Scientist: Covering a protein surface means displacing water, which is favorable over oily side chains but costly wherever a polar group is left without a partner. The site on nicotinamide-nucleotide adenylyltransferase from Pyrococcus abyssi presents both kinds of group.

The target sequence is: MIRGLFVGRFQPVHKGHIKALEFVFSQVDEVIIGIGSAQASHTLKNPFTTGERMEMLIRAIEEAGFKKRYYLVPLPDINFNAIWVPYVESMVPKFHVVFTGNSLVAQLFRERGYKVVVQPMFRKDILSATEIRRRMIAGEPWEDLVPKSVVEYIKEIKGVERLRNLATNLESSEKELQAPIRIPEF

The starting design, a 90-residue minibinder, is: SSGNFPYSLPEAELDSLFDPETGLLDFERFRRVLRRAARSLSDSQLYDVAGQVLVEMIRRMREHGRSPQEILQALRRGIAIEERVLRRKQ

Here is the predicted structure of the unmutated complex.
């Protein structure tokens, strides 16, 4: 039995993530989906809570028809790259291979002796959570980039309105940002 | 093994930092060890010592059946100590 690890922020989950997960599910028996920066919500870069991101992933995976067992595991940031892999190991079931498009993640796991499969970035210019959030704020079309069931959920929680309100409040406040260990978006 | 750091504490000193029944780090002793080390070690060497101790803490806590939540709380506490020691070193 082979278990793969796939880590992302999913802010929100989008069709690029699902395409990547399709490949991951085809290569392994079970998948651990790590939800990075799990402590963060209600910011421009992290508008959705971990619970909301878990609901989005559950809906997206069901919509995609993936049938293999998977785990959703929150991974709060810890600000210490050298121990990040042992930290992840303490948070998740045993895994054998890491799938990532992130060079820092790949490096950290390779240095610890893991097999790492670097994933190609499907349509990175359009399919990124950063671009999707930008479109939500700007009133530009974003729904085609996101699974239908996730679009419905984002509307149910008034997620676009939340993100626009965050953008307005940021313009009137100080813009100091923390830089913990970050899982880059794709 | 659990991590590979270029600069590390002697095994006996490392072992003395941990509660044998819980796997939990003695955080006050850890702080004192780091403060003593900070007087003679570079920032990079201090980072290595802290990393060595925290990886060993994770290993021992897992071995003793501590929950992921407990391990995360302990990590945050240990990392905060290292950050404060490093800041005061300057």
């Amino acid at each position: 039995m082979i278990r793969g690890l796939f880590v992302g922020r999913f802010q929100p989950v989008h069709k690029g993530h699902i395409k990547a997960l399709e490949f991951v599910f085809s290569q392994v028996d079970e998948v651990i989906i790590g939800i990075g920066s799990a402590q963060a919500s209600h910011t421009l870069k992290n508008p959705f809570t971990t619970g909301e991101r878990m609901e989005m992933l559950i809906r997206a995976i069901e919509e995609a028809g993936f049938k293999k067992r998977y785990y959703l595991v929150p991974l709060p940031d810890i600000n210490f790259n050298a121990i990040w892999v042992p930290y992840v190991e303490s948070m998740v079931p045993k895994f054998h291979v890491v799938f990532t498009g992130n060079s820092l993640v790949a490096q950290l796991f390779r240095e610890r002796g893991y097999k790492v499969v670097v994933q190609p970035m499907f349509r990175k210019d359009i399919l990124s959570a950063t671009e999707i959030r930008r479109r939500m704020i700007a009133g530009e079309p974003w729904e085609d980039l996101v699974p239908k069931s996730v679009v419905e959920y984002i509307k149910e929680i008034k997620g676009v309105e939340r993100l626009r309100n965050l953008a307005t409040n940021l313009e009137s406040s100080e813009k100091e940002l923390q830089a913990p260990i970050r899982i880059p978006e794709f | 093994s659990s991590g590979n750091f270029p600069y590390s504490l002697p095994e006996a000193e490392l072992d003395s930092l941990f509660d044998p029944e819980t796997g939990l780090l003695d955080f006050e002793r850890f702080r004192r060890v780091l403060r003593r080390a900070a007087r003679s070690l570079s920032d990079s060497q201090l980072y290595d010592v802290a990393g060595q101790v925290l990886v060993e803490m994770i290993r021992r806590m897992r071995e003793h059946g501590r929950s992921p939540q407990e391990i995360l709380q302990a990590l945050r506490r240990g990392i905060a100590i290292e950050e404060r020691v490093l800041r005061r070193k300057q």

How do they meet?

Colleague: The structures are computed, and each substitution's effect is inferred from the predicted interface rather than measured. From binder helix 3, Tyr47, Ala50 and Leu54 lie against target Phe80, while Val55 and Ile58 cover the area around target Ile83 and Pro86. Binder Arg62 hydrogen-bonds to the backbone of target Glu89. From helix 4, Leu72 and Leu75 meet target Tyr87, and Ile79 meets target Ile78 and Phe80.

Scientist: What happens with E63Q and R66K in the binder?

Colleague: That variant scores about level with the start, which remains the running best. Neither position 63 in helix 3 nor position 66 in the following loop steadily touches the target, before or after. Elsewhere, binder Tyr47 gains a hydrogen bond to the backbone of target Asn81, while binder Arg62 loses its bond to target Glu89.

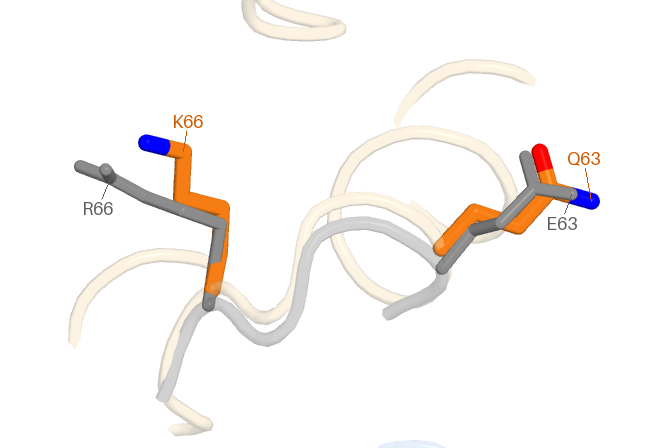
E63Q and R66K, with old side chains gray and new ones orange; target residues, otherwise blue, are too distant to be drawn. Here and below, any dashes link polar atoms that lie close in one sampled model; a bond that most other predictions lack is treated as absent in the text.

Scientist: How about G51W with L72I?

________

Work required: Take the listing above and repeat exactly the lines from the one containing "The target sequence" through the one containing "Here is the", both included.

Reply to the task:
The target sequence is: MIRGLFVGRFQPVHKGHIKALEFVFSQVDEVIIGIGSAQASHTLKNPFTTGERMEMLIRAIEEAGFKKRYYLVPLPDINFNAIWVPYVESMVPKFHVVFTGNSLVAQLFRERGYKVVVQPMFRKDILSATEIRRRMIAGEPWEDLVPKSVVEYIKEIKGVERLRNLATNLESSEKELQAPIRIPEF

The starting design, a 90-residue minibinder, is: SSGNFPYSLPEAELDSLFDPETGLLDFERFRRVLRRAARSLSDSQLYDVAGQVLVEMIRRMREHGRSPQEILQALRRGIAIEERVLRRKQ

Here is the predicted structure of the unmutated complex.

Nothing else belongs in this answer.